TO DO –
The string "bonds" appears in some lines of the entries that follow; copy each such line.

Records from a data source –
----------------------------------------
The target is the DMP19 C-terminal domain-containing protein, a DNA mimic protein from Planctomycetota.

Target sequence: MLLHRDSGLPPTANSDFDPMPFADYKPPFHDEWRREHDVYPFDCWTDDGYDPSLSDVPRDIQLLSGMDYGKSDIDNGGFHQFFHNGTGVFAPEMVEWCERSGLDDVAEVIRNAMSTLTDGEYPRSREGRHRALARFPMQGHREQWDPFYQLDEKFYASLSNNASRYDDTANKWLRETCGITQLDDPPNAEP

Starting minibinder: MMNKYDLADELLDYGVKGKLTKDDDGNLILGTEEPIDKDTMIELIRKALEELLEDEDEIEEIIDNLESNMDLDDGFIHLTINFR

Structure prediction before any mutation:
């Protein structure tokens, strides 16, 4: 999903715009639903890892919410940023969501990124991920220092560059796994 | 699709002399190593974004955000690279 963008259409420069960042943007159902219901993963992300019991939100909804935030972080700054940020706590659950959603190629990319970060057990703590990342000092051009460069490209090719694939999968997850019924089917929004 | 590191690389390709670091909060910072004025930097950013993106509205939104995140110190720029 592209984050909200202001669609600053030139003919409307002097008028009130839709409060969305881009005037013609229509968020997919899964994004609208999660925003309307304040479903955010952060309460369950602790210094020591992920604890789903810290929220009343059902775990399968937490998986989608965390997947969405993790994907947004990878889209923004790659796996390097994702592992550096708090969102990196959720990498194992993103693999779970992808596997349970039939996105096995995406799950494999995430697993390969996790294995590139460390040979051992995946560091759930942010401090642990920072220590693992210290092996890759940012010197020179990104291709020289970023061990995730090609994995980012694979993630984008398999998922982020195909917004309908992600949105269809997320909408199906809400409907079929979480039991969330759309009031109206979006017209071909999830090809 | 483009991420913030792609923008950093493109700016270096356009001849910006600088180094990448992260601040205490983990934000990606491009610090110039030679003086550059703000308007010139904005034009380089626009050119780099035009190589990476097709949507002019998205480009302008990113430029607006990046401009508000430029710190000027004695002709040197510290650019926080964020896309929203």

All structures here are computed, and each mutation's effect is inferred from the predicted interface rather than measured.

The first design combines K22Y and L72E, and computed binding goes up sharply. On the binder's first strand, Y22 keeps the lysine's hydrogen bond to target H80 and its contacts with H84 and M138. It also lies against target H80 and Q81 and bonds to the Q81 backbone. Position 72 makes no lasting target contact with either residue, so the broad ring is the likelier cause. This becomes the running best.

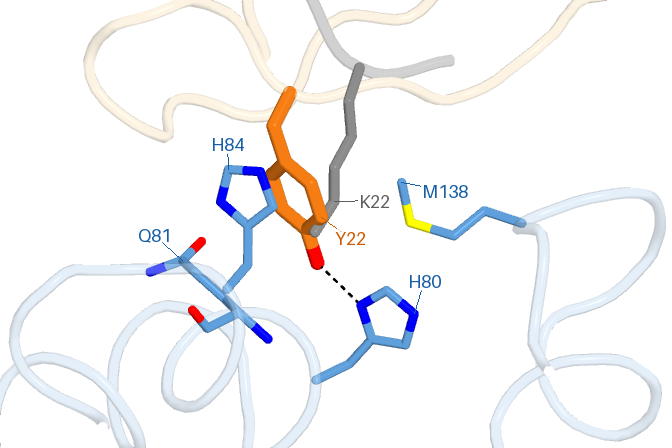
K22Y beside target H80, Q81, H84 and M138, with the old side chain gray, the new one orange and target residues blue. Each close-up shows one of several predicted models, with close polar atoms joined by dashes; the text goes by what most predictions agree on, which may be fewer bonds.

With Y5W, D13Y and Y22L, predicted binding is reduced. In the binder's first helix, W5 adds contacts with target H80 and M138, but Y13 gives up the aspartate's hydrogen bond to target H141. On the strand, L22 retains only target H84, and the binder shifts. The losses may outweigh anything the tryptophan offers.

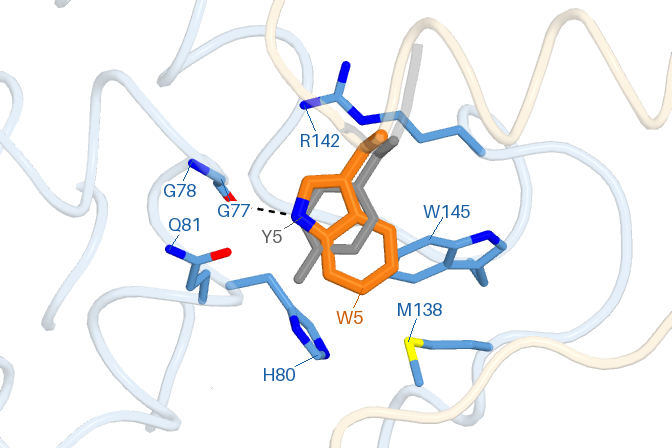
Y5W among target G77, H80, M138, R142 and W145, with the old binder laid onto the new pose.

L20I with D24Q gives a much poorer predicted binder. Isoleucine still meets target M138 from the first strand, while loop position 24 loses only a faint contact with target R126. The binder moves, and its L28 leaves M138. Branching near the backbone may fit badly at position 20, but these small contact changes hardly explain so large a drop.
----------------------------------------
TASK ANSWER –
The first design combines K22Y and L72E, and computed binding goes up sharply. On the binder's first strand, Y22 keeps the lysine's hydrogen bond to target H80 and its contacts with H84 and M138. It also lies against target H80 and Q81 and bonds to the Q81 backbone. Position 72 makes no lasting target contact with either residue, so the broad ring is the likelier cause. This becomes the running best.
K22Y beside target H80, Q81, H84 and M138, with the old side chain gray, the new one orange and target residues blue. Each close-up shows one of several predicted models, with close polar atoms joined by dashes; the text goes by what most predictions agree on, which may be fewer bonds.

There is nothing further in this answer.